The threat to Boeing’s dominance represents a huge change from the situation in October 2016, when Boeing CEO Dennis Muilenburg pledged to beat billionaire Elon Musk’s rocket company on Mars after Project Starliner has reached major milestones. “I have no doubts that the first person to set foot on Mars will get there aboard a Boeing rocket,” Muilenburg told a conference, a prediction that seems much less likely to come true today.
SpaceX and Boeing are both capitalizing on huge advancements in reusable rockets, a major development that has drastically reduced the price of orbiting. This sparked a fierce rivalry between the companies, with SpaceX even accusing a Boeing joint venture of sabotage that led to the destruction of a rocket. The companies are also competing fiercely for US military contracts, in addition to those from NASA.
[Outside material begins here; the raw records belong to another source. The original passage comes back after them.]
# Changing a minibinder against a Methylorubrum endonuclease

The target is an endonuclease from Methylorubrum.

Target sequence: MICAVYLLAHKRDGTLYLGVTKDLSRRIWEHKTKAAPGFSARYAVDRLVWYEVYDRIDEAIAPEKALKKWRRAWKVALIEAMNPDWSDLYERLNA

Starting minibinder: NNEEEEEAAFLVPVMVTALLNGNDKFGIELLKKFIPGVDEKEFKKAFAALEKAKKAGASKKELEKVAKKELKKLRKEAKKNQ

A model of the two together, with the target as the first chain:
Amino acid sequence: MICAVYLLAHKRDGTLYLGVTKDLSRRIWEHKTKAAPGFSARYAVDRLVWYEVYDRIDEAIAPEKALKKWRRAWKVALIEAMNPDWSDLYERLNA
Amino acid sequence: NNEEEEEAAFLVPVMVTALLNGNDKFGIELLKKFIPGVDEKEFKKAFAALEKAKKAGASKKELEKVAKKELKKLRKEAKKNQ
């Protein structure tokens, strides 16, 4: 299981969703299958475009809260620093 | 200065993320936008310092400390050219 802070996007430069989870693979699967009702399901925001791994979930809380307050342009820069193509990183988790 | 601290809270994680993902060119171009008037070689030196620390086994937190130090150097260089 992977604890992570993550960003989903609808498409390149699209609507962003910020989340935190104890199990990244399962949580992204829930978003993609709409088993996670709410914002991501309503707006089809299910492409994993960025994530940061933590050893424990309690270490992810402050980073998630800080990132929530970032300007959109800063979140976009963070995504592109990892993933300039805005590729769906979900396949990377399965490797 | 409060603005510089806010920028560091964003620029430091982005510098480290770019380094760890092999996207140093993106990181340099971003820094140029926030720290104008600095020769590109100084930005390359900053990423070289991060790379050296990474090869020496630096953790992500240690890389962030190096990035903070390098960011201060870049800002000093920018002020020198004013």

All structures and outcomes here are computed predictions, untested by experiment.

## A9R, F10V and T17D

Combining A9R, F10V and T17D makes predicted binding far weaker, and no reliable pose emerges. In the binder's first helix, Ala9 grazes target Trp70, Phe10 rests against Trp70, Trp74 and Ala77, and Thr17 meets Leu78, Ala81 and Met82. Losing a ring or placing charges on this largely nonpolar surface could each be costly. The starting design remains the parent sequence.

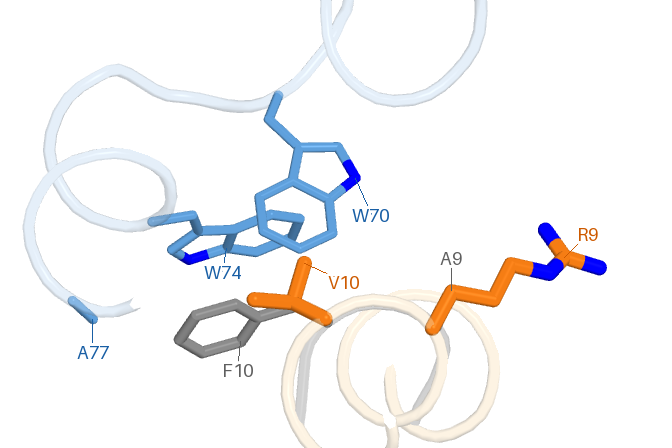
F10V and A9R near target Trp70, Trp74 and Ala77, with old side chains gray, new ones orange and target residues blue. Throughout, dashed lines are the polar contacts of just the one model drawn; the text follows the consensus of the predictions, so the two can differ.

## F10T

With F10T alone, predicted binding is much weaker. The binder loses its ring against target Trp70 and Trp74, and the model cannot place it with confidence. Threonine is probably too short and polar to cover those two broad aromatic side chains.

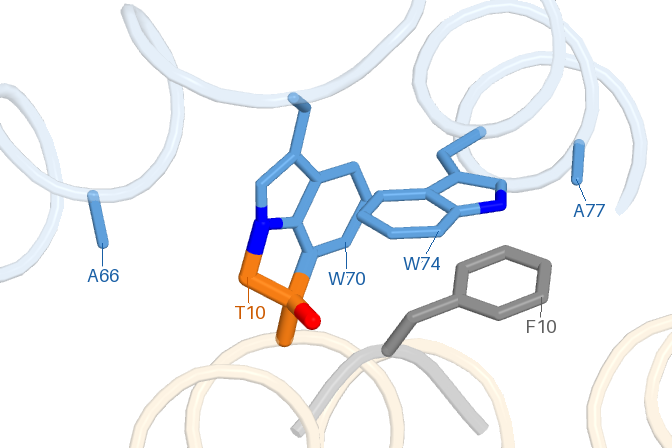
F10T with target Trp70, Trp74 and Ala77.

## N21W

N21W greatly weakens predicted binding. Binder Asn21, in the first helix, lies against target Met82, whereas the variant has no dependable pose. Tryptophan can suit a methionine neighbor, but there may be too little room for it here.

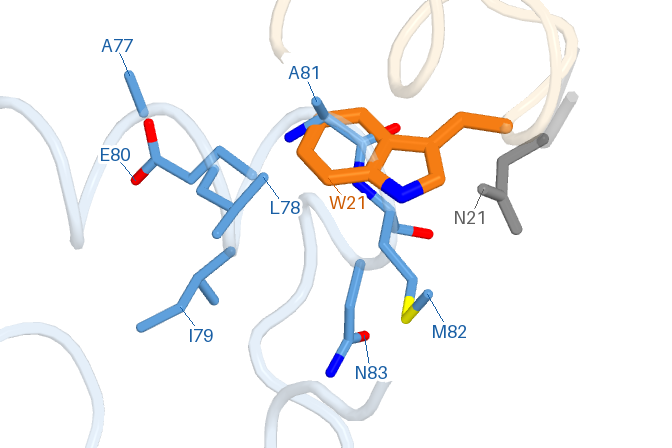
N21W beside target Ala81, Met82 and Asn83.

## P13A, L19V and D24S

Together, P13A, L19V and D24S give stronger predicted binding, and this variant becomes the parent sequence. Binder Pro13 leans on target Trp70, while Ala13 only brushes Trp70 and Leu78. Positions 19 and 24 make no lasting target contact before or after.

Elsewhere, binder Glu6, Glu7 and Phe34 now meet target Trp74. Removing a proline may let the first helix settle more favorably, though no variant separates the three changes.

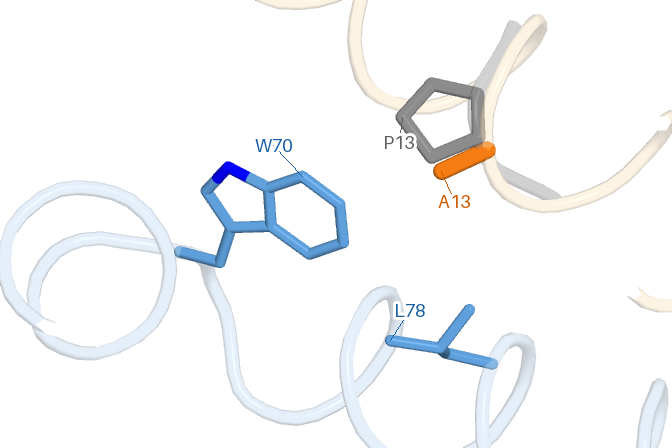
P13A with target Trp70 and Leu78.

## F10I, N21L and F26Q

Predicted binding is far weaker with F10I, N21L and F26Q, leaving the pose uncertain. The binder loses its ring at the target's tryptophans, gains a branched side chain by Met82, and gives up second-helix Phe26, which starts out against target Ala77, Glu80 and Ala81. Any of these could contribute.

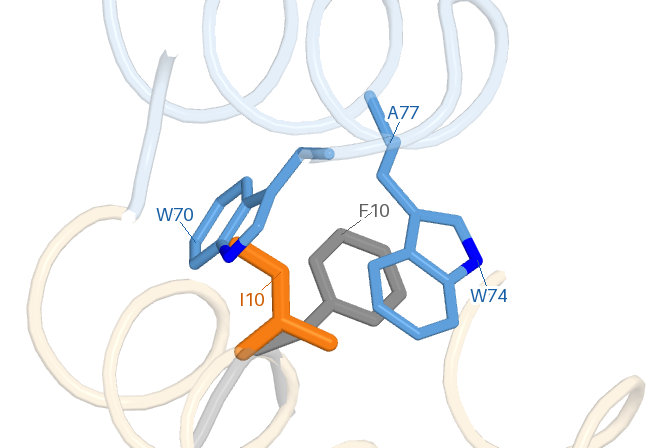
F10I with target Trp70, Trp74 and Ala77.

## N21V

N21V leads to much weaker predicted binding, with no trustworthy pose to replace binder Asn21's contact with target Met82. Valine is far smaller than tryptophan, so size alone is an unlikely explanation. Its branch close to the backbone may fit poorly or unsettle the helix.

No matter which company wins, keeping the private sector vibrant and limiting government bureaucracy can be the key to future breakthroughs.
In any case, the history of these two space flights shows that competition and innovation from the private sector could soon take humanity to the stars. To rephrase Dickens again: It’s a good, much better thing that we are doing, than we have ever done; it’s a much, much better adventure than we’ve ever had.